The frontier model solved most cache and web-server tasks, including:
cache_crashweb_worker_crashcache_memory_pressurecache_latency_degradationweb_worker_saturationcache_eviction_stormdb_query_timeout_lowweb_timeout_misconfigmisleading_web_500_db_rootcauseweb_cache_host_misconfigcache_disabled_config_regression
The failures are also informative. The frontier run failed on:
database_disk_fulldb_pool_exhaustiondb_slow_queries_missing_indexcascading_db_latency
In several of those failures, evidence coverage was still high. For example, database_disk_full, db_pool_exhaustion, and db_slow_queries_missing_index all reached 1.00 evidence coverage, but the final task success was still 0.00.
That suggests the hard part is not only observation. It is converting observations into a correct root-cause statement, a safe remediation, and the final resolution call.
Score components

The score is intentionally not just success rate.

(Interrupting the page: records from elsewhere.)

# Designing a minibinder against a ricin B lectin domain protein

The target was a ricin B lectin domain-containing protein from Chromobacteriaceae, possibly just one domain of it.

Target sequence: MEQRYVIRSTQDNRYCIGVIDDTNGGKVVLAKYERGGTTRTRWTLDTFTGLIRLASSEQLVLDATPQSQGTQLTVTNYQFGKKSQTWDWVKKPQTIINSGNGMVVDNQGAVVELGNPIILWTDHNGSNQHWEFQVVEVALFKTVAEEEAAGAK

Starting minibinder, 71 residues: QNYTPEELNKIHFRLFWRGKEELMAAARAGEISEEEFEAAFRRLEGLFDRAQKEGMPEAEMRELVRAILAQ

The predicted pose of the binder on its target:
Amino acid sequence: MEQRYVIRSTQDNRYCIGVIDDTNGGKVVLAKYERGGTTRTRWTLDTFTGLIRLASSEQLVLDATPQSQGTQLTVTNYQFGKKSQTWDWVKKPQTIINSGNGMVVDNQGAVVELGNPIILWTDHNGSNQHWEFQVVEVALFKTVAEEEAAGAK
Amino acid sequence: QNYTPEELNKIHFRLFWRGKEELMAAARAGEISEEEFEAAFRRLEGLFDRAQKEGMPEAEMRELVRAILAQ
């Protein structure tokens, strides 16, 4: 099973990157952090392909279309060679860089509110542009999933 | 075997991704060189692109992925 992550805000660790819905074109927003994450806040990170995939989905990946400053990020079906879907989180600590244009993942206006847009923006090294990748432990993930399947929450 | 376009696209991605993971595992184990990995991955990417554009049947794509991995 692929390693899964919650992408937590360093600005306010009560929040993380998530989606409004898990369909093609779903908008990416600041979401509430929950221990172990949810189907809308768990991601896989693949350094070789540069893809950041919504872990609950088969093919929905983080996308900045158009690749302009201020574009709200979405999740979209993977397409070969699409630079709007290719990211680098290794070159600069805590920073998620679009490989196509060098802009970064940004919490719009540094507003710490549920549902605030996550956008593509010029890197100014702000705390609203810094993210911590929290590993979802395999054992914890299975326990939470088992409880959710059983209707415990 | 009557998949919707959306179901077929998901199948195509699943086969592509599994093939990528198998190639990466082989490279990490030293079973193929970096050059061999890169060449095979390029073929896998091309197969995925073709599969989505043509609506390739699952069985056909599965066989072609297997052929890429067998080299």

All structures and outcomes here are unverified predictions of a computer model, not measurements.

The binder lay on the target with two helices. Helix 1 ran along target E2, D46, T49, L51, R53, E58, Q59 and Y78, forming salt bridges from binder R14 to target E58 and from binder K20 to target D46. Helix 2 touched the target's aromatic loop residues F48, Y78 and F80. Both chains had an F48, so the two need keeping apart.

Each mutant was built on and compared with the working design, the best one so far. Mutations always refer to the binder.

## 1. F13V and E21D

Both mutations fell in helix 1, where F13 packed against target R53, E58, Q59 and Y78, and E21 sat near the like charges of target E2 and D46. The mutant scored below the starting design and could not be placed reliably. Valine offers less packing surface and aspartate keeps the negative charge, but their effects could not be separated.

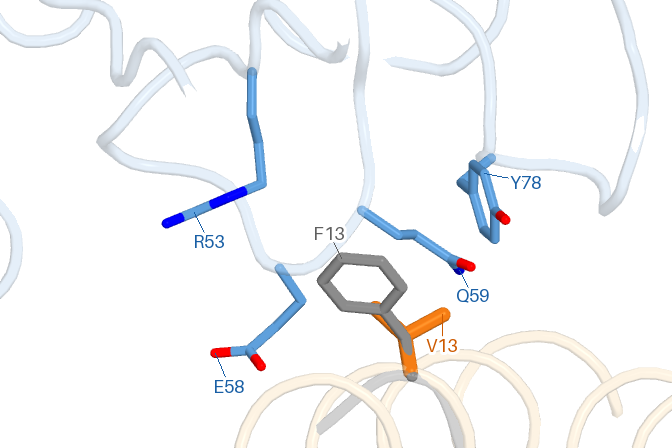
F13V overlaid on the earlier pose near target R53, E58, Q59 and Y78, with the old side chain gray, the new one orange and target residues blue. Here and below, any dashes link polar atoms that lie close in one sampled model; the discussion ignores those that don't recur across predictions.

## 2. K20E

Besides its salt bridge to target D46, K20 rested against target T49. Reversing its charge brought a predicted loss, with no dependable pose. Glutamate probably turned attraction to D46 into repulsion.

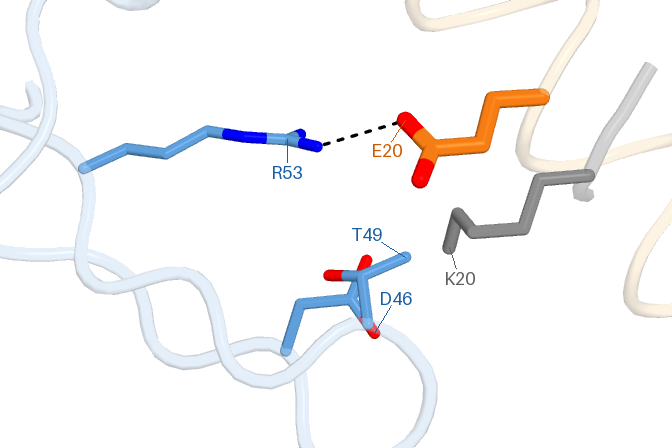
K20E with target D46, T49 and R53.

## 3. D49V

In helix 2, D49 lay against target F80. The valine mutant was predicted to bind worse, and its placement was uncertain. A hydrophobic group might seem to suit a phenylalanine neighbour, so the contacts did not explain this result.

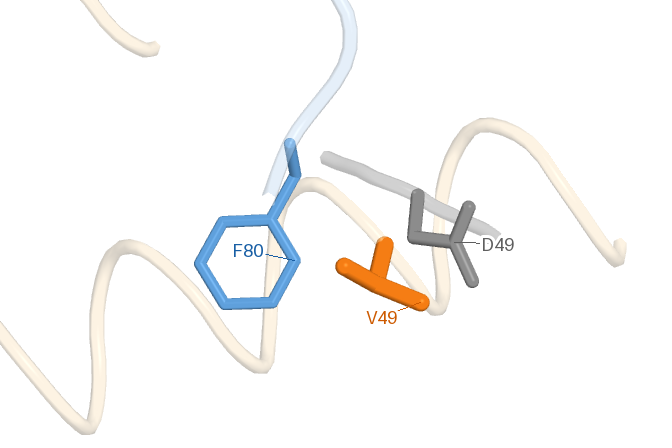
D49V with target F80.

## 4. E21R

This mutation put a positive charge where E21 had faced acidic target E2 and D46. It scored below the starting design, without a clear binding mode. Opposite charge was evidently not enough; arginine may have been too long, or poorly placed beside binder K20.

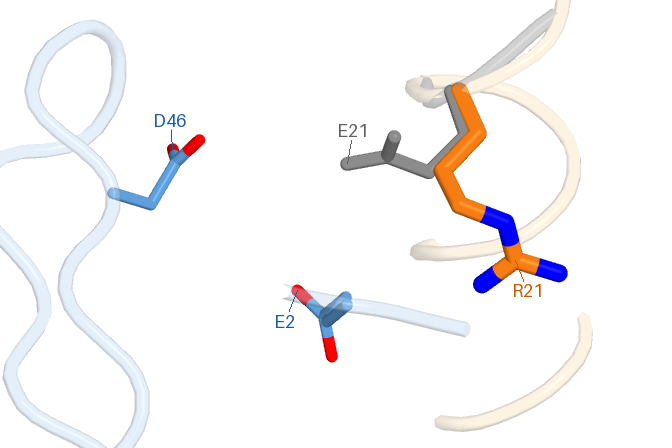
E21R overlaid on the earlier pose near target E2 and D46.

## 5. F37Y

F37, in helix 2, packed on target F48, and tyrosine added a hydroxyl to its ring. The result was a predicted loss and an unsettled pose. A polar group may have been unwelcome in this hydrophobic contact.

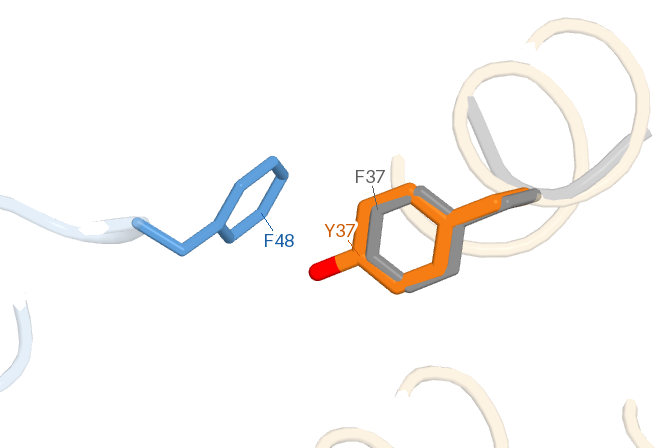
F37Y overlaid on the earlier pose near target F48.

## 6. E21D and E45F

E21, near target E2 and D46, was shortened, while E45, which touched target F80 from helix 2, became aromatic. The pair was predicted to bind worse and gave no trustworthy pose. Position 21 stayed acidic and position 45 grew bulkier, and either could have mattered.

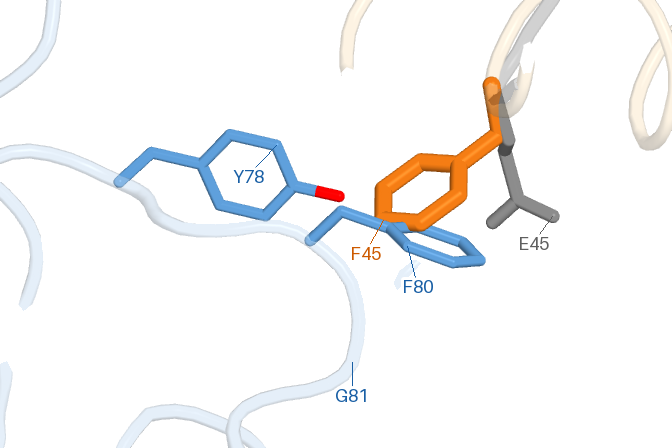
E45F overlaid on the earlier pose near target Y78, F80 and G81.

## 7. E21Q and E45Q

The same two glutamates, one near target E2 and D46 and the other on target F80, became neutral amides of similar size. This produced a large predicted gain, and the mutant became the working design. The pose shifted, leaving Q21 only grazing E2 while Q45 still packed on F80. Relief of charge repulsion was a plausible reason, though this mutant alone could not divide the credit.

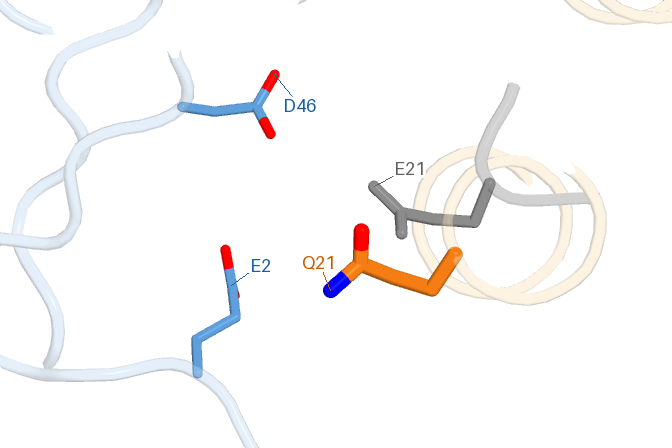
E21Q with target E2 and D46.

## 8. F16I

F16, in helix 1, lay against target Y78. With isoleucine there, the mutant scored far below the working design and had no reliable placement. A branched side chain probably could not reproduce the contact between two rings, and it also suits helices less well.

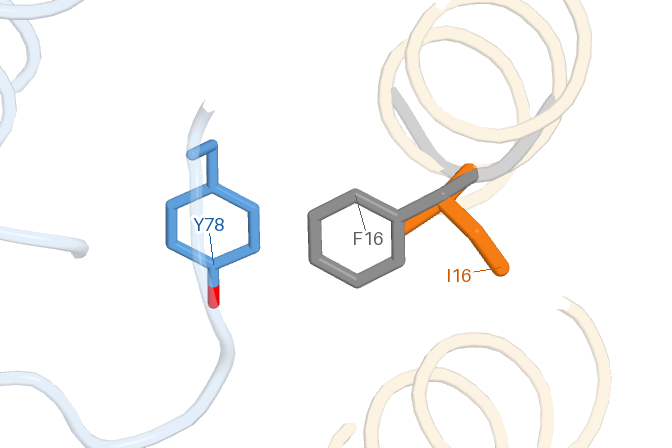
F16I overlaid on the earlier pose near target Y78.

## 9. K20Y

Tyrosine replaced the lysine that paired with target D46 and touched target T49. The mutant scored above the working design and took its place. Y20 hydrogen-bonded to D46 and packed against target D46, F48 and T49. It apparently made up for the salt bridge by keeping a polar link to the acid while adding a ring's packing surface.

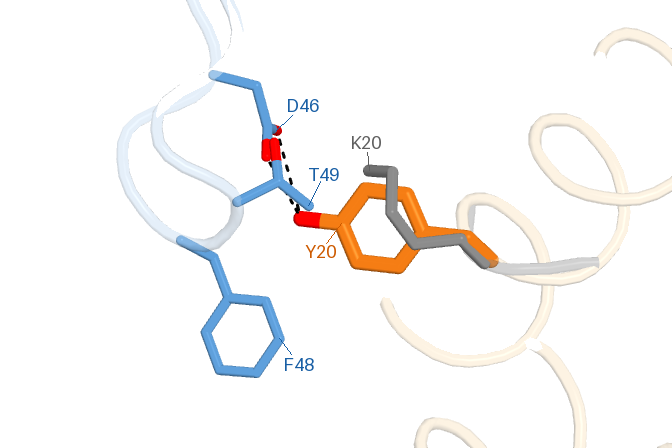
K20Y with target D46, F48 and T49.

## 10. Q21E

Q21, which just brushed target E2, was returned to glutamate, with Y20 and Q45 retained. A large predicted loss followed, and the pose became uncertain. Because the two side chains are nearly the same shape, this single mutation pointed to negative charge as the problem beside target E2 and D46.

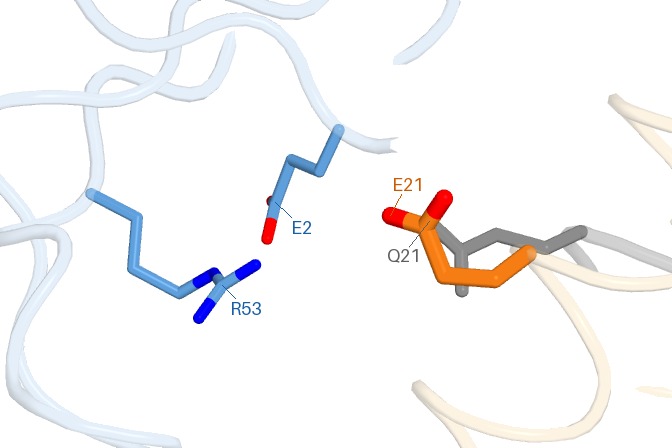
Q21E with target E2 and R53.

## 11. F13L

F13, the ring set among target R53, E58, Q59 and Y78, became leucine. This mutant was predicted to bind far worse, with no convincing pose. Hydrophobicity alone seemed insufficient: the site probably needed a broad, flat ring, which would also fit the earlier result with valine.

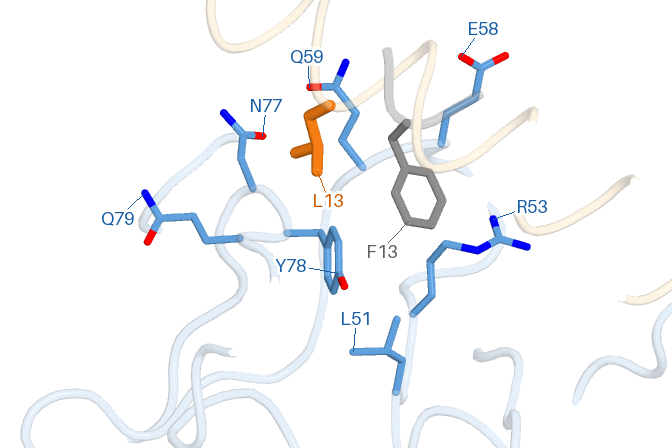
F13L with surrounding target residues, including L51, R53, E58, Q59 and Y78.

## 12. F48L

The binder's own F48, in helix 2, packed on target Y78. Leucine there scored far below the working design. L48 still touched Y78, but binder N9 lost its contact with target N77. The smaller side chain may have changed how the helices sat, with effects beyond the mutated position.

SRE-Zero also gives partial credit for evidence gathering, remediation behavior, final resolution, efficiency, and valid action use. This matters because a failed incident can still reveal whether an agent was close, whether it used tools sensibly, and where it broke down.
For example:
- random gets almost no evidence credit and many invalid actions
- prompting gets some evidence credit but no success
- ReAct gets more evidence credit but also more invalid actions and provider errors
- frontier gets meaningful success credit but still loses marks on unresolved tasks
- scripted expert is high but not exactly 100 because the score includes efficiency and shaping details
This makes the benchmark more useful for failure analysis than a pass/fail-only setup.

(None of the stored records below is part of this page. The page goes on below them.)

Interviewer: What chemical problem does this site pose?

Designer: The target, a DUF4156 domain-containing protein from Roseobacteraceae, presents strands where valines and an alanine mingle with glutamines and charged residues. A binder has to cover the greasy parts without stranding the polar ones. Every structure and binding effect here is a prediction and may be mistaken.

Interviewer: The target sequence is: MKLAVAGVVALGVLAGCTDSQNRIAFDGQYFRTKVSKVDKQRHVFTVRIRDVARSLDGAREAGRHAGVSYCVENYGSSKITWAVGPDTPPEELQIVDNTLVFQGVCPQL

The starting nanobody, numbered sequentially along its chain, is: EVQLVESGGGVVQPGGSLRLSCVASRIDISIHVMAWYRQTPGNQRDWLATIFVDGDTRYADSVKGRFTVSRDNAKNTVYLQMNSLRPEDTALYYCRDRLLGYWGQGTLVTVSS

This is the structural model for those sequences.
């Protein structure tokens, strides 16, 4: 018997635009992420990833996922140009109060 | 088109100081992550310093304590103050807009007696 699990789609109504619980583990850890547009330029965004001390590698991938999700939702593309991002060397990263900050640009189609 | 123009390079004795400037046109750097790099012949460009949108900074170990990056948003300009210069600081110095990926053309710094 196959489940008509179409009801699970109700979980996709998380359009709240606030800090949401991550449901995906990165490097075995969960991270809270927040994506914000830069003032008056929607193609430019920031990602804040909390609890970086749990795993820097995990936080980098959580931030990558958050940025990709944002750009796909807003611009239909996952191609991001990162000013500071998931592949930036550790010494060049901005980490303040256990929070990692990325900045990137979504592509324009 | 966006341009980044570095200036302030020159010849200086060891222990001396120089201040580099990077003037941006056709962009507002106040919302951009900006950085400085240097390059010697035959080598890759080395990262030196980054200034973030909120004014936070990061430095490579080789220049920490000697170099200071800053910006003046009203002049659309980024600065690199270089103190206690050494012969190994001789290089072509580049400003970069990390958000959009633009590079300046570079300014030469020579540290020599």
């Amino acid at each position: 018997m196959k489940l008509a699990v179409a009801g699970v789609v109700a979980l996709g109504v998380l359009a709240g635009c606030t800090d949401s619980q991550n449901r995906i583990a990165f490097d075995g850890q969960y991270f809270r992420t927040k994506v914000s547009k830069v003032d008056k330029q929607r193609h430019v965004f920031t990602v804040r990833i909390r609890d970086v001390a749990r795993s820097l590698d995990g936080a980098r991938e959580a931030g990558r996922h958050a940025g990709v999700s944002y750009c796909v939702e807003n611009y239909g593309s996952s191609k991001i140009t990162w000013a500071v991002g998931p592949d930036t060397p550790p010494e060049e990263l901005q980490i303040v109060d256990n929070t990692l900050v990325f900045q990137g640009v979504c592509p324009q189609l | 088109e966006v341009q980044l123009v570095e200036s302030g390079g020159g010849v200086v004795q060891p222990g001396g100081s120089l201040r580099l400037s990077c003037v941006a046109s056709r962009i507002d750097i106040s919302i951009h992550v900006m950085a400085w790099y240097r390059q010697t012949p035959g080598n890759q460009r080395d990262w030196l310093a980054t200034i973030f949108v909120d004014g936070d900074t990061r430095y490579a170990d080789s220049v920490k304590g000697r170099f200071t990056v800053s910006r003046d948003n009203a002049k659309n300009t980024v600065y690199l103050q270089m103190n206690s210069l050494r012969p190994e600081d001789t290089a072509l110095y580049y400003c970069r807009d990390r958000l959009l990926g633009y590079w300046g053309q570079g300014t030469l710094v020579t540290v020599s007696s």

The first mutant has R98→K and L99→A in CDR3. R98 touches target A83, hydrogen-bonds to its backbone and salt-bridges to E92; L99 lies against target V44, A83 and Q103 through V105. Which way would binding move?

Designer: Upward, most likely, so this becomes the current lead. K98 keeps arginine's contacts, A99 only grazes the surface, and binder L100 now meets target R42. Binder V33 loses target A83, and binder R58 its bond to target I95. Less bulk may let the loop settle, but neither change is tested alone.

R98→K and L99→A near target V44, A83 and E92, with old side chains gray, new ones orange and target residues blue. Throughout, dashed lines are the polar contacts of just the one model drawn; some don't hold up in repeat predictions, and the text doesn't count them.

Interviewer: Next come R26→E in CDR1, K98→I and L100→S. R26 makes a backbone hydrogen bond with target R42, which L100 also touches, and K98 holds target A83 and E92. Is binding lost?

Reliability issues showed up too

There were provider or response-format errors during the LLM runs. In this sweep, several failures were recorded as:
RuntimeError: Unexpected message content type: NoneType
This is a useful reminder that agent reliability is not only about reasoning. A tool-using benchmark also needs to measure whether the model and provider path consistently produce usable actions.

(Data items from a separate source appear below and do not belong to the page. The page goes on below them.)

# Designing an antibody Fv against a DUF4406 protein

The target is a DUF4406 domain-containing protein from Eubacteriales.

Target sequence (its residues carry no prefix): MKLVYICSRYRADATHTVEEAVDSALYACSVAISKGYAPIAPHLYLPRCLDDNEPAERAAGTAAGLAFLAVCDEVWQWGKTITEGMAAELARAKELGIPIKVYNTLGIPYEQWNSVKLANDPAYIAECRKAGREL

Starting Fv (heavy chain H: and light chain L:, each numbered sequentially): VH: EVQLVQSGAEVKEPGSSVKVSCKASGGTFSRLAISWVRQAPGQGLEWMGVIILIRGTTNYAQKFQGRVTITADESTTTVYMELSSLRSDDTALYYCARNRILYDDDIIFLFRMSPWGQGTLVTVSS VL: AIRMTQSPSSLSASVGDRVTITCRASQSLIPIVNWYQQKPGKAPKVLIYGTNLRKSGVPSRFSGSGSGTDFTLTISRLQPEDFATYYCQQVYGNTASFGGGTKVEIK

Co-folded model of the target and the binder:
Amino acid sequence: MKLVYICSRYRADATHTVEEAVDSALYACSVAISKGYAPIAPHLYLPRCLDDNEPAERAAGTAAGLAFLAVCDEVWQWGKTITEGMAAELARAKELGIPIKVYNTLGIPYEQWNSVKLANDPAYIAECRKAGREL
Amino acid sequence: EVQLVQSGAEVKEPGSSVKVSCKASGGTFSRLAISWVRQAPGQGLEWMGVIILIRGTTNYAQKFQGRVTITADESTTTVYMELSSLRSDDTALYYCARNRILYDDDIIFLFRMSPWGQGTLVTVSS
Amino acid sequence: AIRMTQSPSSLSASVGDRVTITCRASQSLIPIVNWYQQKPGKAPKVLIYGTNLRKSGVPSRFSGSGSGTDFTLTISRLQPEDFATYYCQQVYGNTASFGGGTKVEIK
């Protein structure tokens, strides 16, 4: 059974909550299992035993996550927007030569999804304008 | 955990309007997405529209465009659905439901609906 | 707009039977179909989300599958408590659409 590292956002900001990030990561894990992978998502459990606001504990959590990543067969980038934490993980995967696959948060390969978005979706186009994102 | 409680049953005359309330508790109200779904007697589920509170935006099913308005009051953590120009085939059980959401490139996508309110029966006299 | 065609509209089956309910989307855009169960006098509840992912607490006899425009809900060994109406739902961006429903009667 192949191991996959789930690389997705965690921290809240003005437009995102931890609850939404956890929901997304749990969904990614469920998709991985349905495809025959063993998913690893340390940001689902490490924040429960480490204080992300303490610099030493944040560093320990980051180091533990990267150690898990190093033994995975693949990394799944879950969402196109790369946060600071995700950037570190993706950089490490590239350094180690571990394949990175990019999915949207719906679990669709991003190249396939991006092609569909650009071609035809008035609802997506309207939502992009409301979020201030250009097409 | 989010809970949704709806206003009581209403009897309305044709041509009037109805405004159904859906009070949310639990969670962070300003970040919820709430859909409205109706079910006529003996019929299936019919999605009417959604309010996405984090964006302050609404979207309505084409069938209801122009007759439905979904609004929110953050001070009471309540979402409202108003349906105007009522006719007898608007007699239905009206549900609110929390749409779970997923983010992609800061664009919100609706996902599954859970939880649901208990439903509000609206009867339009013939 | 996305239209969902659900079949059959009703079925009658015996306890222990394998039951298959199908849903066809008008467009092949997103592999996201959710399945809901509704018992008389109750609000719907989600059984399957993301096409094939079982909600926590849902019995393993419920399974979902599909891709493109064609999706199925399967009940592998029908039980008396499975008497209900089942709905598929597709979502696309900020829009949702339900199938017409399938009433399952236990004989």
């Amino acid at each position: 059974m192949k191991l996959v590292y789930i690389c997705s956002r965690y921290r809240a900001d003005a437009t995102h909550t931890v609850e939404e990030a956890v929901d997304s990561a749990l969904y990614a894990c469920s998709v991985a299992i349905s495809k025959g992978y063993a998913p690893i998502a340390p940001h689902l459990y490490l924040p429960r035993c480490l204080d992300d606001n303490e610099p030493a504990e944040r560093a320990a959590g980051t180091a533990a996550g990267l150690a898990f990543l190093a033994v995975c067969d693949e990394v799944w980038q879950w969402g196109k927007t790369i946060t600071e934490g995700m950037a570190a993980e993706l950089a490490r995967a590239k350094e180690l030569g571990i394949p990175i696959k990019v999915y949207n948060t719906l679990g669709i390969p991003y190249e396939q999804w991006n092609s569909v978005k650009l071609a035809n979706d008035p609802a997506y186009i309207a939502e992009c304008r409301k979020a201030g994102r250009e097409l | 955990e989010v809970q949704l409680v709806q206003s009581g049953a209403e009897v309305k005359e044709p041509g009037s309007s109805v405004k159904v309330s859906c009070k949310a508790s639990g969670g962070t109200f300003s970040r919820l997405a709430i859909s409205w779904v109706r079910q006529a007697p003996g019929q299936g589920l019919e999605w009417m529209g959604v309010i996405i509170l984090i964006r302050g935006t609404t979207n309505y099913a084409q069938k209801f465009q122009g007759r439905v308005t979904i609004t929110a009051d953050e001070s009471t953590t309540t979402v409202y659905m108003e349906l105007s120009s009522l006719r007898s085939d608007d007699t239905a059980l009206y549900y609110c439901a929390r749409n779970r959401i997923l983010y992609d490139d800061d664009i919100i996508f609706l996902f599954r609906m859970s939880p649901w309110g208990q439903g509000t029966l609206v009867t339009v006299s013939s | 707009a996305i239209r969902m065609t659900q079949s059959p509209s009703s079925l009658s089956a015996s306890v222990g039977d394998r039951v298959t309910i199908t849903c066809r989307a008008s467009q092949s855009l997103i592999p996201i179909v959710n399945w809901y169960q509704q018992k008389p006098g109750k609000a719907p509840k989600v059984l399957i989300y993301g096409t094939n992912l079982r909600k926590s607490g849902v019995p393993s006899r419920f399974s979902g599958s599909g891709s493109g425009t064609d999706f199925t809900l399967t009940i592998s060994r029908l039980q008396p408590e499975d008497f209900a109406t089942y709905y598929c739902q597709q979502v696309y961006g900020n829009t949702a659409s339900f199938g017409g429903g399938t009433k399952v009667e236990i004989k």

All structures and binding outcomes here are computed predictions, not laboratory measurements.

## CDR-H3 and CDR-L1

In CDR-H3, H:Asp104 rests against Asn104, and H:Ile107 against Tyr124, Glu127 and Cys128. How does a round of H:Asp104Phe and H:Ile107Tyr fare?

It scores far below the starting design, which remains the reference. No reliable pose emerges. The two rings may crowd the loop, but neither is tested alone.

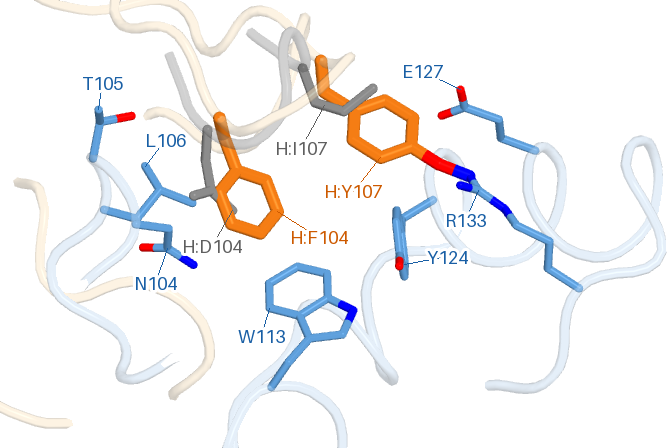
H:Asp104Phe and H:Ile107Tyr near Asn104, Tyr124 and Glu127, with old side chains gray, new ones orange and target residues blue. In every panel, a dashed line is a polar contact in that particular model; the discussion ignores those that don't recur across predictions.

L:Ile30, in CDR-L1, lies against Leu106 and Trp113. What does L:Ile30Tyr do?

The environment handled these failures without crashing the entire sweep. The errors are stored in the JSON records and counted in the marks table.
What this suggests
My current takeaway is cautious but useful:
SRE-Zero is already producing separable failure modes.
The first results distinguish:
- random invalid tool use
- scripted upper-bound behavior
- evidence gathering without remediation
- repeated inspection loops
- provider response failures
- partial success on easier incidents
- failures on incidents requiring precise database remediation
That is a good sign for the benchmark design. It means the environment is not only producing a final score. It is producing trajectories that can be inspected and turned into research questions.
Limitations
This is not a full evaluation yet.
- The LLM baselines used only one episode per task.
- The model set is small.
- The run used one seed.
- The provider path can return null message content, which affected several LLM baselines.
- The scripted expert uses task-specific knowledge and should be treated as an upper-bound baseline, not a realistic agent.
- The tasks are still simulated and deterministic.
So the right interpretation is not "model X is best." The right interpretation is:
This early environment can measure evidence gathering, action validity, remediation behavior, and resolution success separately.
That is the core thing I wanted from this phase.
Next steps
The next benchmark pass should:
- run more episodes per task
- repeat across seeds
- compare more models per baseline type
- improve LLM response parsing and null-content handling
- add token and cost accounting
- write a more formal experiment table for the paper draft
- add plots for per-difficulty performance
SRE-Zero is still early, but this run is the first useful signal: tool use alone is not enough. Evidence gathering is only one part of reliable incident response. The harder problem is turning evidence into the right minimal action under a budget.